Une institution qui devrait prendre de la graine de cette ténacité et de cette combativité hellènes, c’est bien la Confédération européenne des syndicats (CES). Car enfin, qui ne voit qu’en laissant la protestation grecque isolée, la défaite sera au rendez-vous, ouvrant dans le même temps un traitement similaire pour les travailleuses et travailleurs européens ? Oh, bien sûr, la CES publie régulièrement des communiqués de soutien aux syndicats grecs et à leurs membres. Entre un compte-rendu d’une obscure négociation avec un organisme européen et un hommage au président disparu de la Pologne... La routine d’un service de presse. En inadéquation complète avec les enjeux réels, puisque déjà les hautes sphères de la finance, du patronat et des institutions financières ont désigné leurs cibles, au pluriel. Ils les appellent les PIGS. Un acronyme anglais pour Portugal, Italie, Grèce et Espagne (Spain) ; certains y ajoutent un deuxième I, pour Irlande. Un acronyme dédaigneux, puisque « pigs » en anglais signifie cochons. Lorsque, dans les années 90, le ministre des Finances allemand Theo Weigel s’était opposé à l’entrée des pays méditerranéens dans la zone euro, il les avait traités de « Club Méd ». Des pays voués aux vacances bien méritées des salarié·e·s disciplinés du Nord, mais trop « immatures » pour accéder à la monnaie commune. Aujourd’hui, en petit comité, on parle de « cochons ». On est passé d’un club de vacances à une porcherie, en attendant l’abattoir. Quand le capitalisme progresse, le niveau de langue s’en ressent.

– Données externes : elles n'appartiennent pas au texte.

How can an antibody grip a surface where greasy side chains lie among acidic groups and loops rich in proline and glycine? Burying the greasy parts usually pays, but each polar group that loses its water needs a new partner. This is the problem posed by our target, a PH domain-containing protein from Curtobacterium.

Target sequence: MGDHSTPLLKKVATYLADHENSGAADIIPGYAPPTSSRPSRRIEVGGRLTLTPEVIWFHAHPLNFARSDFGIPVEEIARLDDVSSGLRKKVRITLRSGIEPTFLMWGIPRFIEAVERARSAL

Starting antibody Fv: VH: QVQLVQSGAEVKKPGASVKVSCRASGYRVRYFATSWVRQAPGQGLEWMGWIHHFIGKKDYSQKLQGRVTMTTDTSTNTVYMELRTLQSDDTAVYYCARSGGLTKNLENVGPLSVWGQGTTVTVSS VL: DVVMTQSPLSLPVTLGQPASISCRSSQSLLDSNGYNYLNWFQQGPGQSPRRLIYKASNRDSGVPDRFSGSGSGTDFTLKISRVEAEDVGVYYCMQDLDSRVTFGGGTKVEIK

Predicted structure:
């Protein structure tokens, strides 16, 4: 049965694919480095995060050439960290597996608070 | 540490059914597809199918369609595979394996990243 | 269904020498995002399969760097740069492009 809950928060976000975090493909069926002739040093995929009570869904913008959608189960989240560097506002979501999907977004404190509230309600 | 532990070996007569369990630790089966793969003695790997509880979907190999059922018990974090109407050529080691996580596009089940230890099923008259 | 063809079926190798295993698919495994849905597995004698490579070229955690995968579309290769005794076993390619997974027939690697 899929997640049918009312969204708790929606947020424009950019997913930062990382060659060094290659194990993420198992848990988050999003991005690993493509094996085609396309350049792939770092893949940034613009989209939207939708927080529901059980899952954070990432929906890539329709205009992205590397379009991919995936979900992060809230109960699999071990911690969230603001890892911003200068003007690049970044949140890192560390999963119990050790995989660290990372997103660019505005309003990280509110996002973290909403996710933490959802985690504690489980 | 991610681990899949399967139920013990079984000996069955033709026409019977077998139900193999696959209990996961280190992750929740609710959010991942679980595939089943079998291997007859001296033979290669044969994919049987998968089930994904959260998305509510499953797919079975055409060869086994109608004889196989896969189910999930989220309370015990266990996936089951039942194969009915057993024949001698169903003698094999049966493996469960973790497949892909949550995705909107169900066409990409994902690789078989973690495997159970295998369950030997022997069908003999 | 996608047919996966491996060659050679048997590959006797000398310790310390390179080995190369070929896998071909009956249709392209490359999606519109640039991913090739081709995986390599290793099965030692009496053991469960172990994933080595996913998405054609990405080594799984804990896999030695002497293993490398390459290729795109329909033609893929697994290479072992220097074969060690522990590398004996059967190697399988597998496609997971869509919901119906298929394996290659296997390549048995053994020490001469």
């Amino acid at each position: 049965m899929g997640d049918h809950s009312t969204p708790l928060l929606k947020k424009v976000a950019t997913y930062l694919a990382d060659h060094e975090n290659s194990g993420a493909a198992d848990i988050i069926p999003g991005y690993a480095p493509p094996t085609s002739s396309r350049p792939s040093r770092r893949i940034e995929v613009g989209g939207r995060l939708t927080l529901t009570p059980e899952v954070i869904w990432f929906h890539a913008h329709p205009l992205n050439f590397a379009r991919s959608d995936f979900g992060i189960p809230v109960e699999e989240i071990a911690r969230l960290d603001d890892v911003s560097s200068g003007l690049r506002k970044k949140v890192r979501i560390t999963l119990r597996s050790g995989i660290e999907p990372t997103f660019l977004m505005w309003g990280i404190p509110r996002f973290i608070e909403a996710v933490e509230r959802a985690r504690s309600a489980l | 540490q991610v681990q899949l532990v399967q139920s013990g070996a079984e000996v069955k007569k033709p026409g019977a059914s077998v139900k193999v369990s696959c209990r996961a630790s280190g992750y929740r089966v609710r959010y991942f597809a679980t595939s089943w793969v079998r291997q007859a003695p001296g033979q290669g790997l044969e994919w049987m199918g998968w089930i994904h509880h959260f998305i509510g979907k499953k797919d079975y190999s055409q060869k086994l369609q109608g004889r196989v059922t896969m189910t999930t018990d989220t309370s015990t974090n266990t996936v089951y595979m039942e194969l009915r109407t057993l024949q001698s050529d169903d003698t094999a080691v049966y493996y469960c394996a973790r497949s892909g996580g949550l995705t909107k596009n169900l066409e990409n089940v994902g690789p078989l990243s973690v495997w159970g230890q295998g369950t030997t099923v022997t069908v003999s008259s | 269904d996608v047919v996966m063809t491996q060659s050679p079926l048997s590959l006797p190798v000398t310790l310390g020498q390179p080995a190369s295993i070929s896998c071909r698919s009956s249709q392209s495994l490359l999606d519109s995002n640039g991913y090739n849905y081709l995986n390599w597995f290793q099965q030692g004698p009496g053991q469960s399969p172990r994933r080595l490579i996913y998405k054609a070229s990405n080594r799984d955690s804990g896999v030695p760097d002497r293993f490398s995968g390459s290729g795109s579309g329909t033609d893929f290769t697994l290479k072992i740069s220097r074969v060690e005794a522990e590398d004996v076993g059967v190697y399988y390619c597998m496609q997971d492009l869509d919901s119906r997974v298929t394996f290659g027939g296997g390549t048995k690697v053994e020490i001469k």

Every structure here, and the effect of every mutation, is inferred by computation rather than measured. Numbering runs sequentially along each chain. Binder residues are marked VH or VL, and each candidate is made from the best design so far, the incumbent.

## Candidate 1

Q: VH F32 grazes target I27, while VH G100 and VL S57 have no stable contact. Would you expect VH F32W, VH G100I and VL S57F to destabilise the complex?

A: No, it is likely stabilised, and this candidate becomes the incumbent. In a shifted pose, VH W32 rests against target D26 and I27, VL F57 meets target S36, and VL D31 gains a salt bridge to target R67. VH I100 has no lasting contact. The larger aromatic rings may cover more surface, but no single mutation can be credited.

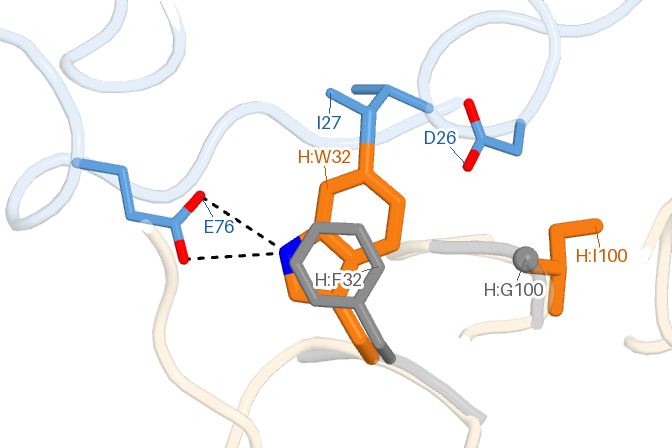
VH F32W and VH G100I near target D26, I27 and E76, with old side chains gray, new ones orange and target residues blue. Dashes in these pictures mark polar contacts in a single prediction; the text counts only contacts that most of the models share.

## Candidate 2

Car il ne faut pas se tromper : la médication prescrite à la Grèce par Dominique Strauss-Kahn (FMI), Angela Merkel et leur représentant local, Georges Papapandréou s’appliquera aussi aux autres PIGS. Et pas seulement à eux. Comme le soulignait l’économiste Michel Husson dans un article paru récemment dans la revue grecque Epoxes (Saisons) : « […] l’Allemagne veut imposer la logique crue de l’euro, parce que tous les moyens permettant d’y échapper sont aujourd’hui épuisés. Les pays les plus touchés par la crise doivent appliquer des plans d’ajustement. La soumission des autorités européennes aux marchés financiers est totale, et la Grèce est un laboratoire des politiques d’austérité que les gouvernements vont mettre en place partout en Europe.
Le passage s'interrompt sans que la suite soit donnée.